Steve October 28, 2012 at 04:25 AM
YGBFKM October 28, 2012 at 11:18 AM
Sandy Fantau October 28, 2012 at 02:32 PM
The Boonton, Charlottesburg, and Wanaque reservoirs will also be allowed to drain, Rumana said. Just checked the level of the Wanague. It still has not been lowered
Scondo October 30, 2012 at 09:52 AM
Wanaque was at 60 percent capacity at end of August , today it was at 70 percent, so it was not in need of lowering, as it already was well down. If it is already low it does not need to be dropped. Rain from this storm was not all that great.
Heather Butler December 26, 2012 at 04:35 AM
Any chance you still want to pursue this?

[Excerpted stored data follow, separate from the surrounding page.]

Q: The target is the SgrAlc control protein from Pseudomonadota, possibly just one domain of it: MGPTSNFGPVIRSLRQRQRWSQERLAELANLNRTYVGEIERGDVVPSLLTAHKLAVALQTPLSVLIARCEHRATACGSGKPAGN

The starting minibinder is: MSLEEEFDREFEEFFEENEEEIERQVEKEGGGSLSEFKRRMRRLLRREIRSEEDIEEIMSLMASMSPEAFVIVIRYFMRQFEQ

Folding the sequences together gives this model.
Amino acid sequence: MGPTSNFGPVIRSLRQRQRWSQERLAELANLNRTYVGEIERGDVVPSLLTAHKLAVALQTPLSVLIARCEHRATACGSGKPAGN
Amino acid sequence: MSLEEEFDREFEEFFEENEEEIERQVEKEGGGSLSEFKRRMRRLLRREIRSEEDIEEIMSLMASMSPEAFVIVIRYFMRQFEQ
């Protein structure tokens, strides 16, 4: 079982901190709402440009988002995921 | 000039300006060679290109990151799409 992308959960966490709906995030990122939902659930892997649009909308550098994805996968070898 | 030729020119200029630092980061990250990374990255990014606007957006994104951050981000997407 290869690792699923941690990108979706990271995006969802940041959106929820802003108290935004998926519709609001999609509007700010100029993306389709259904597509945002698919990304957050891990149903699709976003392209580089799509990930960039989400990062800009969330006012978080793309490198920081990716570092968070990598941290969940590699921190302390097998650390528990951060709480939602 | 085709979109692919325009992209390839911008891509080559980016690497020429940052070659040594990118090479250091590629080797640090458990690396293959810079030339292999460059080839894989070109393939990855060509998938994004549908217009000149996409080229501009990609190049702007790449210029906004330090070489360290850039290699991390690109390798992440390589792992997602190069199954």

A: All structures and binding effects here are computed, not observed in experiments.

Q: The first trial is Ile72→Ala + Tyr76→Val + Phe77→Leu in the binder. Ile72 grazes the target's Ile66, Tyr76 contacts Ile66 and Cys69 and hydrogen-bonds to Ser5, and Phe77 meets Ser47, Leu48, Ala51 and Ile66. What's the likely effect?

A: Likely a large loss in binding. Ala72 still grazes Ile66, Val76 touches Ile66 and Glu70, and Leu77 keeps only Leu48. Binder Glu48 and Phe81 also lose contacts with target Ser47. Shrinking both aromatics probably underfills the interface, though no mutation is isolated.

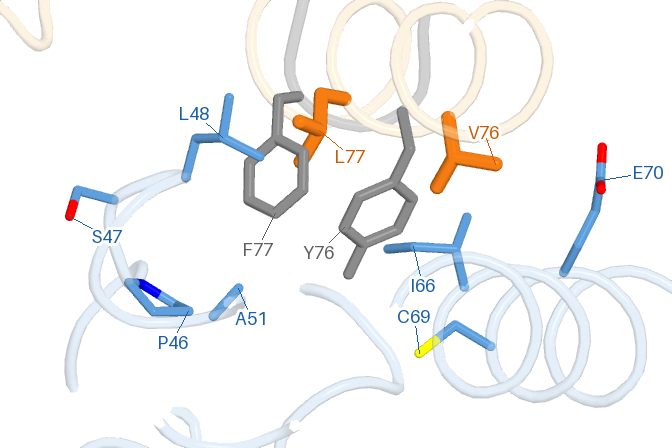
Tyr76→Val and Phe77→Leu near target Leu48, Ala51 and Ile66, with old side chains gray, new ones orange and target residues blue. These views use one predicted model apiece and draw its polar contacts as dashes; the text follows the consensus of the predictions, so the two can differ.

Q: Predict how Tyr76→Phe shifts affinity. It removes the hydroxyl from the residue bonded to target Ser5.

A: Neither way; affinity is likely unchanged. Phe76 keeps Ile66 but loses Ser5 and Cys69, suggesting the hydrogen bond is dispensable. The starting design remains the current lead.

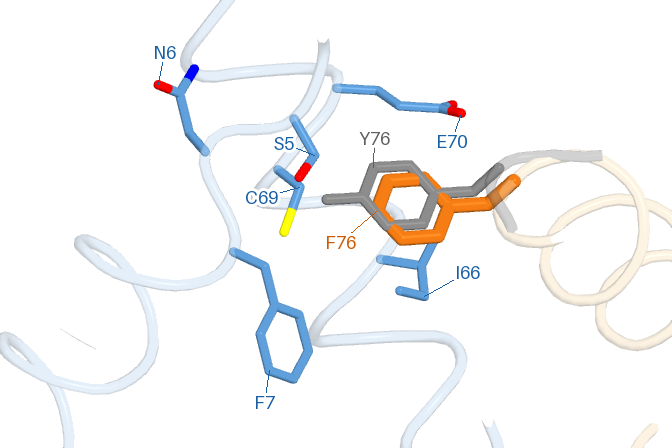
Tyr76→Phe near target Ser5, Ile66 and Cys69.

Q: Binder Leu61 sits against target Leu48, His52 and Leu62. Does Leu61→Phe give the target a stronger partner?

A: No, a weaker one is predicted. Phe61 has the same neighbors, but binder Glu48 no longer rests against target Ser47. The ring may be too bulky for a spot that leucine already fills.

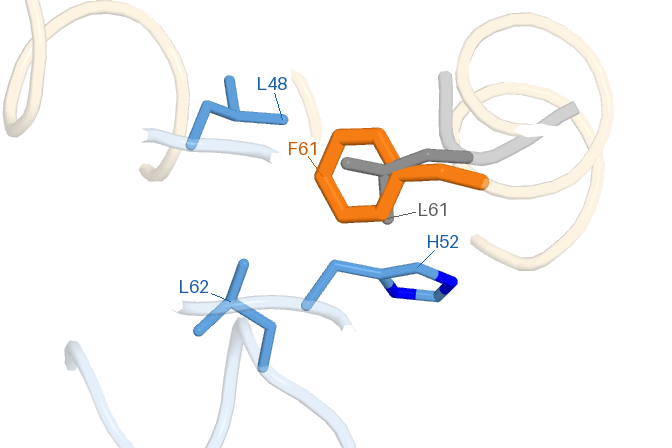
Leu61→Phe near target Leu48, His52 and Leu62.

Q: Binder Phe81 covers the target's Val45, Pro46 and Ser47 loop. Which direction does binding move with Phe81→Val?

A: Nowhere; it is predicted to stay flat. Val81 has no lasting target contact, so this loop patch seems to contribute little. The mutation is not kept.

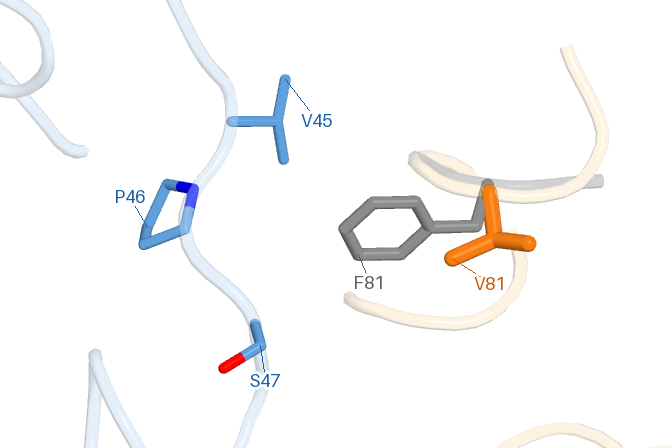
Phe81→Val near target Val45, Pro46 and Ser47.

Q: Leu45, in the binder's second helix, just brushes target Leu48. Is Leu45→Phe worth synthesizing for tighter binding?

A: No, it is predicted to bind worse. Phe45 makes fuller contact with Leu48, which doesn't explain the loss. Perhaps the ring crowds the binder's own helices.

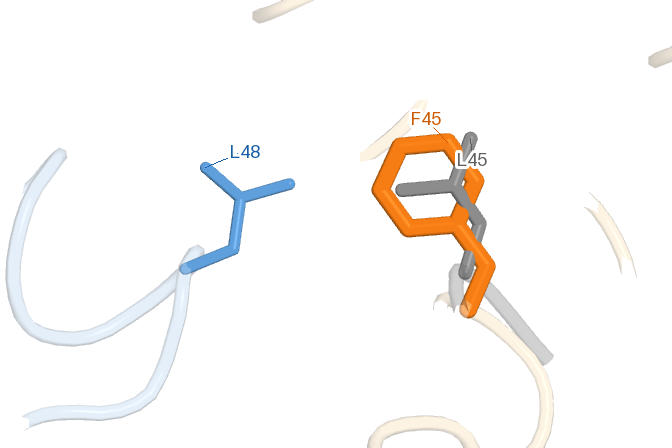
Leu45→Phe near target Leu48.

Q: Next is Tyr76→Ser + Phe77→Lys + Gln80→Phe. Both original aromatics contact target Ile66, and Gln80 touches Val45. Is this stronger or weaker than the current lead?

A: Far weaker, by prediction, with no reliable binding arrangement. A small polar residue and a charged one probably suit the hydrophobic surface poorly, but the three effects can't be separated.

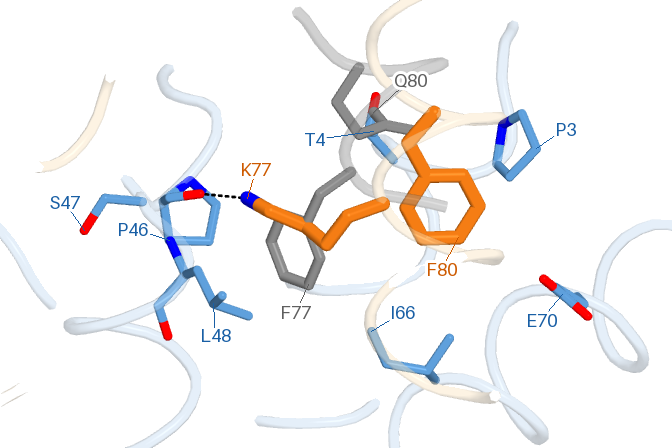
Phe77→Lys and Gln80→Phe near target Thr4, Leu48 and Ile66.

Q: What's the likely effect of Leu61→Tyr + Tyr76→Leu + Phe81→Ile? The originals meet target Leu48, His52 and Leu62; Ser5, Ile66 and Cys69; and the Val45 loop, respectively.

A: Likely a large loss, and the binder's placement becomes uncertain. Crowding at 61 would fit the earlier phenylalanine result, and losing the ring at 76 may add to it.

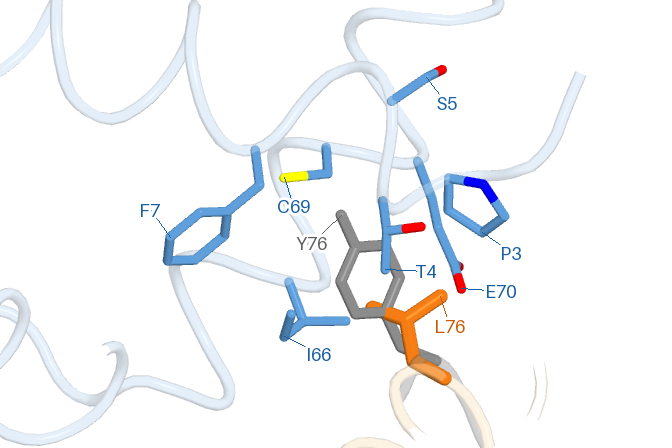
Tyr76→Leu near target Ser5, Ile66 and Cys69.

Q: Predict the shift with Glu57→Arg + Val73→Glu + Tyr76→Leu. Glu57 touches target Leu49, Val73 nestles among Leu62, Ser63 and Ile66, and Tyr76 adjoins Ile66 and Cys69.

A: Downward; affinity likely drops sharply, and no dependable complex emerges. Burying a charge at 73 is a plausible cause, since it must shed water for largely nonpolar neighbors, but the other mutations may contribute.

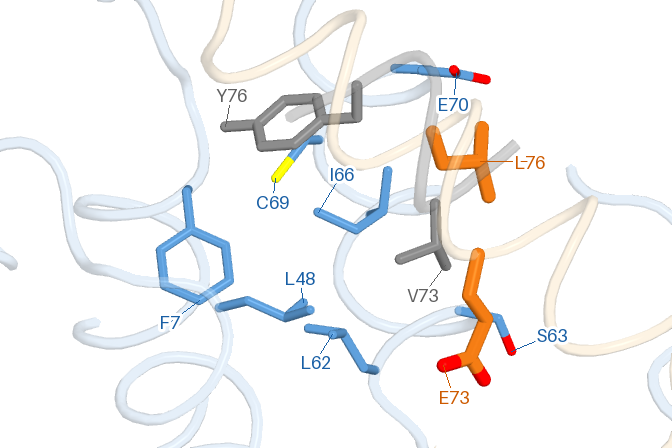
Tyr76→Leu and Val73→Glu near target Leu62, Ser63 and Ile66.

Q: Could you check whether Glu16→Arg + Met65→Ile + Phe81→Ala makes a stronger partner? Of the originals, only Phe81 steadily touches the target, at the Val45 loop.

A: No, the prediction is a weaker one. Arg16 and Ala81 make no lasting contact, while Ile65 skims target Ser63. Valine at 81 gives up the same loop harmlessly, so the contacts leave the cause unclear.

guest May 29, 2013 at 08:52 PM
The problem is not the Pompton Lakes Dam. the problem is further upstream - the much larger Wanaque Reservoir. This reservoir was at 100% capacity when Huricane Irene hit, as well as during 3 other major storms in 2011 that cacuse serious flood damage that year. Common sense dictates you draw down a reservoir prior to a storm to help hold back flood waters. Instead in NJ the Wanaque South and Two Bridges pump stations pump dirty polluted water out of the Pompton river, back upstream to the formerly pristine Wanaque Reservoir, destroying its capacity as a flood control reservoir, all in the name of maximizing the water supply for unending sprawl/growth, and no lawn watering bans in lower NJ. NJ DEP, which controls tha the Wanaque Reservoir, was (is?) deliberately/knowingly mismanaging the Pompton/Passaic watershed since the 1980's. Irene finally caught them with them with their pants round their ankles. why? because they are exempt from being sued. because they know FEMA will bail them out, no matter how much flood damage they cause. and maybe even because 'they' can take an abadoned flood ravaged property for pennies on the dollar, fix the flooding problem they caused, then turn around and sell the rehabilitated property for a tidy profit???